2. The data transmission cable according to claim 1 , wherein
the hollow filler is composed of polyethylene and has an outer diameter of 0.9 to 1.2 mm and a thickness of 0.15 to 0.45 mm.
3. A data transmission cable, comprising:
a plurality of insulated wires, each formed by covering a conductor with an insulator;
a rhombus filler provided with a concave portion having a curvature substantially equal to a curvature of outer peripheries of the insulated wires;
a metallic tape shielding an outer periphery of the insulated wires, the insulated wires being arranged along the concave portion and twisted; and
a jacket member covering the metallic tape.
4. The data transmission cable according to claim 3 , wherein
a curvature of the concave portion is larger than the curvature of the outer periphery of the insulated wires up to 1.5 times the curvature of the outer periphery thereof.
5. The data transmission cable according to claim 3 , wherein
a cross section of the rhombus filler includes at least four concave portions,
a minimum distance between the concave portions facing each other is 0.414 times a diameter of the insulated wires, and
a distance between centers of the insulated wires facing each other is 1.414 times the diameter of the insulated wires.
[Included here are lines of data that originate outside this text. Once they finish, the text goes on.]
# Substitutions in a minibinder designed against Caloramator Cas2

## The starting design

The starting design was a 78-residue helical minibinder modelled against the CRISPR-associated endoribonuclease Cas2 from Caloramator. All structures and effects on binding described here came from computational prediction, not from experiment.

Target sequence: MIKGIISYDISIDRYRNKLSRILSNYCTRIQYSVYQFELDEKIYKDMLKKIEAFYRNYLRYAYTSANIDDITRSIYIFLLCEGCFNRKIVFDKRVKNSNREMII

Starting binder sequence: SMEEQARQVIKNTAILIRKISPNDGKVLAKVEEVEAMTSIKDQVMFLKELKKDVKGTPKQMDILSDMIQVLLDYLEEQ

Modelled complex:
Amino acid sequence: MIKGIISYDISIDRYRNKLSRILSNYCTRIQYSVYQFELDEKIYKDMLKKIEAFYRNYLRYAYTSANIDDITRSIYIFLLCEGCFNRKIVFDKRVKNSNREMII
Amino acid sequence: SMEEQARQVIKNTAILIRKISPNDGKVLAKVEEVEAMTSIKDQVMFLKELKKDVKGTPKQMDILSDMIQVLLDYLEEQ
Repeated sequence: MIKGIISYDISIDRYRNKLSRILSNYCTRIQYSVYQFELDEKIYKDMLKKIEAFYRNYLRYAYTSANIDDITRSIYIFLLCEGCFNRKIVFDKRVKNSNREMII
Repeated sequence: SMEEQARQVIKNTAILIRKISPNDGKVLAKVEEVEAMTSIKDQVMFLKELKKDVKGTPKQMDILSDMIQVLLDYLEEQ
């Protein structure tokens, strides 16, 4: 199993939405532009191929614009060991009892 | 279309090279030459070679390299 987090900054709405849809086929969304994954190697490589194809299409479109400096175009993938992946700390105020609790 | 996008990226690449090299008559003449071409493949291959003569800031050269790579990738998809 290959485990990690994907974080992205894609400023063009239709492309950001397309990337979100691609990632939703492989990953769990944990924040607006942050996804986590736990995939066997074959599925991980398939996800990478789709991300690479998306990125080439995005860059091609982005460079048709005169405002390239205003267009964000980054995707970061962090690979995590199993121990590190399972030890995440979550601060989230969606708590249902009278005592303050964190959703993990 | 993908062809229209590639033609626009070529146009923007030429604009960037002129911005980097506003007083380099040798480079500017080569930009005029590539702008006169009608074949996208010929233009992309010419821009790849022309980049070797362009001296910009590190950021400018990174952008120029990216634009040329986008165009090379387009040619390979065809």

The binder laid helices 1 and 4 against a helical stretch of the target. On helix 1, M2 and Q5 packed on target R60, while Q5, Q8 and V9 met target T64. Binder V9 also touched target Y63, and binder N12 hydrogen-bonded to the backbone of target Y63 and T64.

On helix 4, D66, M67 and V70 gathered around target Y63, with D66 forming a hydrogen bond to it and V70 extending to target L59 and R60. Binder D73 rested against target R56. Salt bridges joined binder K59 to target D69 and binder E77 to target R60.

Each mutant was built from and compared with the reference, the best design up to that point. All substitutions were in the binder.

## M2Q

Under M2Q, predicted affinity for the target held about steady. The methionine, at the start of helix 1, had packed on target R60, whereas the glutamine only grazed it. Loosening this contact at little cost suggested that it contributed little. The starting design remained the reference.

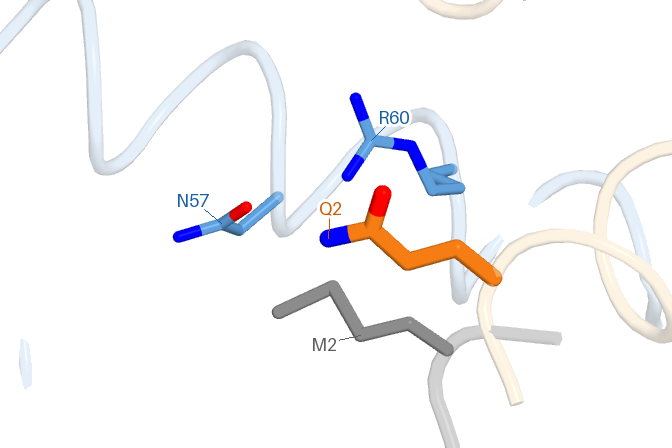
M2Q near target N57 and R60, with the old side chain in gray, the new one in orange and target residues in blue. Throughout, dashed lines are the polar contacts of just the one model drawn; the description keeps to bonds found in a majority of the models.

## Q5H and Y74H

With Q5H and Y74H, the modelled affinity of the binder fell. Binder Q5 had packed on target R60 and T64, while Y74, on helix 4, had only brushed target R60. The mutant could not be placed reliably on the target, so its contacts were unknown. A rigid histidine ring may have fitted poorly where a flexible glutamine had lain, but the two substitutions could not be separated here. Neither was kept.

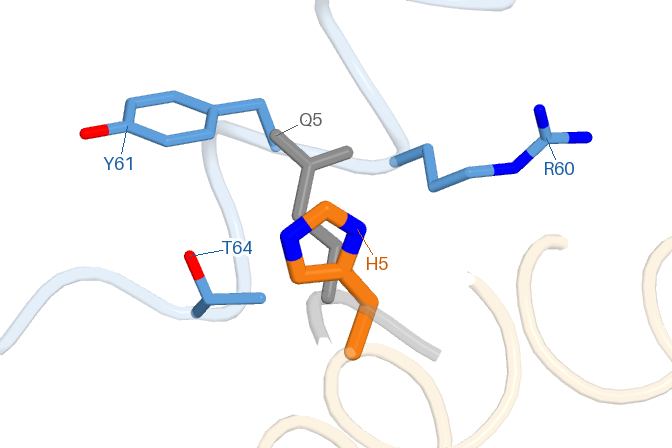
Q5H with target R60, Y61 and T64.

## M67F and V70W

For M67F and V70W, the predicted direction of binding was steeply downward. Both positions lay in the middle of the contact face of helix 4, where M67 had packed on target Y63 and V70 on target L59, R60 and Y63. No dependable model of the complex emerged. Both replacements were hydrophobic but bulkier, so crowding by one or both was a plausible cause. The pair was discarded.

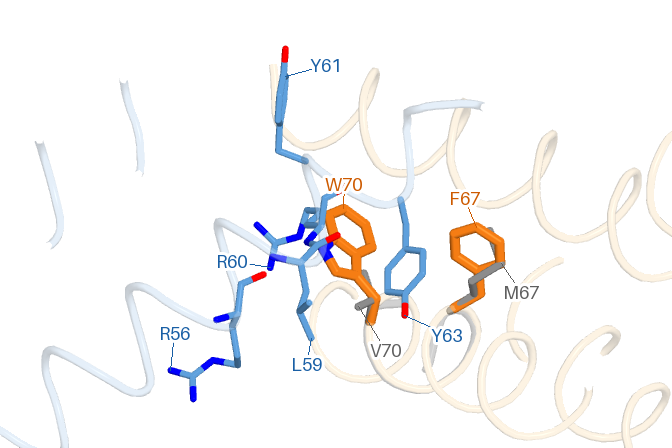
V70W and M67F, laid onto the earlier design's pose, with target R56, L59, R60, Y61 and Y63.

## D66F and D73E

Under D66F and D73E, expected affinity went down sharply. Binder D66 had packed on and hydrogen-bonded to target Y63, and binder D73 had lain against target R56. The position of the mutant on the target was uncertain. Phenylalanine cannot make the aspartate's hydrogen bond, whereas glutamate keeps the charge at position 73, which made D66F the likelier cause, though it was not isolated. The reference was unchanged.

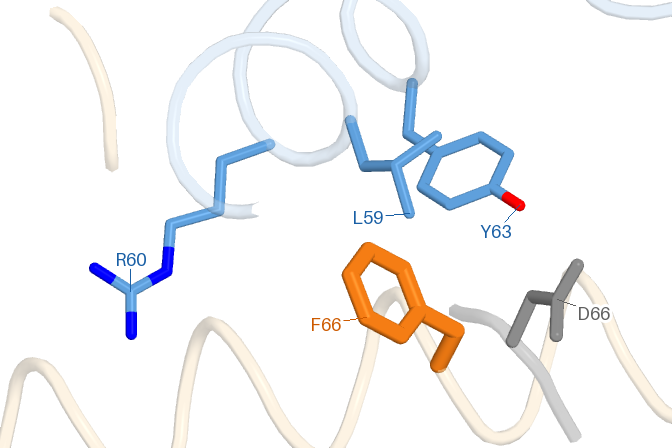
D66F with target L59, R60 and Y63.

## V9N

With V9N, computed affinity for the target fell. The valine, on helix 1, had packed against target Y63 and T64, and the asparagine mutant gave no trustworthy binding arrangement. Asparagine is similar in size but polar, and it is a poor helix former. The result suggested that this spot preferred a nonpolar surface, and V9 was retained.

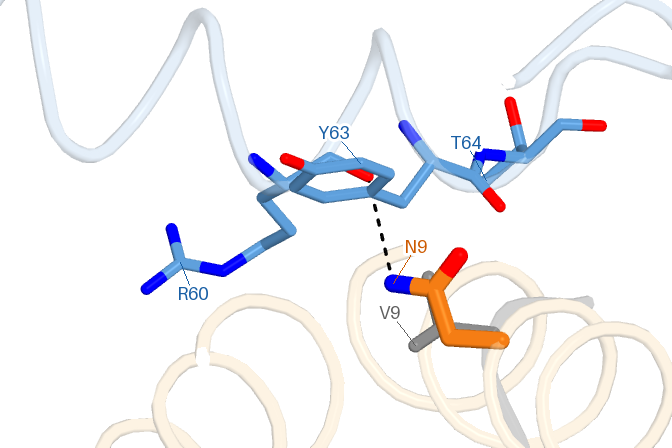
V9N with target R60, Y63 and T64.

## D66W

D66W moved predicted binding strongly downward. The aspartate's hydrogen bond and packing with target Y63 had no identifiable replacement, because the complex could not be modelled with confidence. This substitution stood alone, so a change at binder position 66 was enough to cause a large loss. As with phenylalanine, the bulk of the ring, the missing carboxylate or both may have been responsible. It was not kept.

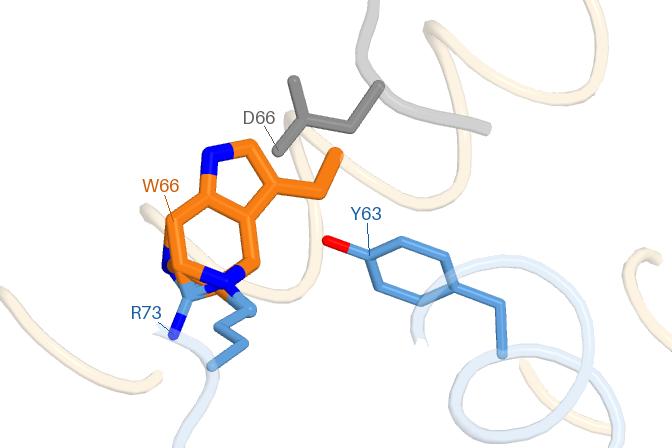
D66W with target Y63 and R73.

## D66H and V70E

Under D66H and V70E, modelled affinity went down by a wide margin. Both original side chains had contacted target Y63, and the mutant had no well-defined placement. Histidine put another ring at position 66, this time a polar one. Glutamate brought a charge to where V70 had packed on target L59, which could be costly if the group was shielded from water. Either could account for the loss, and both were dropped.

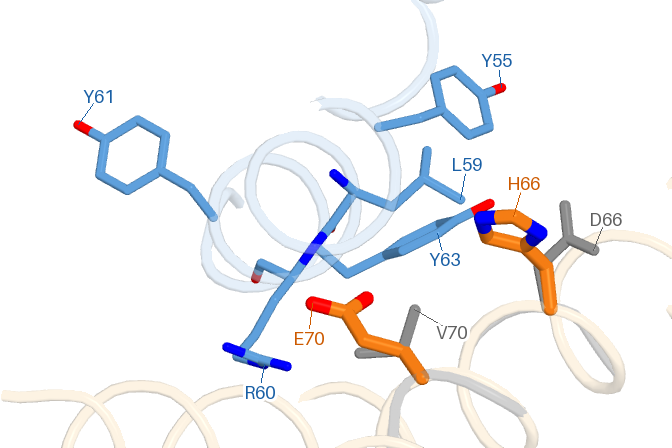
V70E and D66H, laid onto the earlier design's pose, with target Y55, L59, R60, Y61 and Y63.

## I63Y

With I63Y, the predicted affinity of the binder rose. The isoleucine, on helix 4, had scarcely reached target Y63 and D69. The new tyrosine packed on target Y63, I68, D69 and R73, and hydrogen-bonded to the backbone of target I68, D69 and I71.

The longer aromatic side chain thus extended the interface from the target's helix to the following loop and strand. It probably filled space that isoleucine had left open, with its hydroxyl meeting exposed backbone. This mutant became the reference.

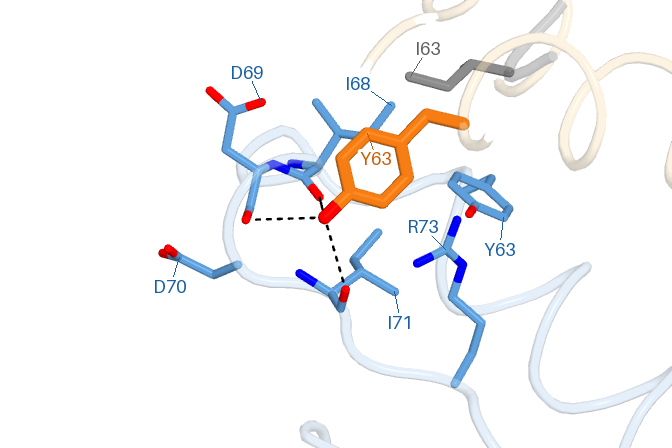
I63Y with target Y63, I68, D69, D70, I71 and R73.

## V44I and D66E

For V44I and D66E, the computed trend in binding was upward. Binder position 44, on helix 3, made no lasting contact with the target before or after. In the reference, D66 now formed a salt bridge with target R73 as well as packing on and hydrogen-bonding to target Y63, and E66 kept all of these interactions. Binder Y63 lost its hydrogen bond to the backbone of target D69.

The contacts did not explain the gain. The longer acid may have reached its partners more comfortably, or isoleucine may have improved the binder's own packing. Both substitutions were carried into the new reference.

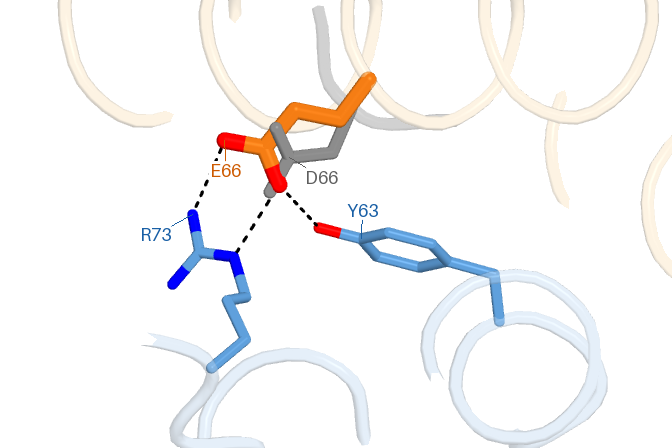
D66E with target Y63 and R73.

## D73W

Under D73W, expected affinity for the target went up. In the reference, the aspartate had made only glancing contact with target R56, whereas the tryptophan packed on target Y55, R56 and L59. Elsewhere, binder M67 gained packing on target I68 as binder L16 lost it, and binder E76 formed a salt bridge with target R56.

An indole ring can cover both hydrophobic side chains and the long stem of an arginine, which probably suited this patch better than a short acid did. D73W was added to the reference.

6. A data transmission cable, comprising:
a plurality of twisted pairs, each formed by twisting two insulated wires, each of the insulated wires being formed by covering a conductor with an insulator;
a grooved filler having a round section provided with a plurality of concave grooves, each of which is in contact with part of a trajectory of each of the twisted pairs drawn in a twisting direction; and
an insulator covering an outer periphery of a combination integrated by collectively arranging the grooved filler and the twisted pairs.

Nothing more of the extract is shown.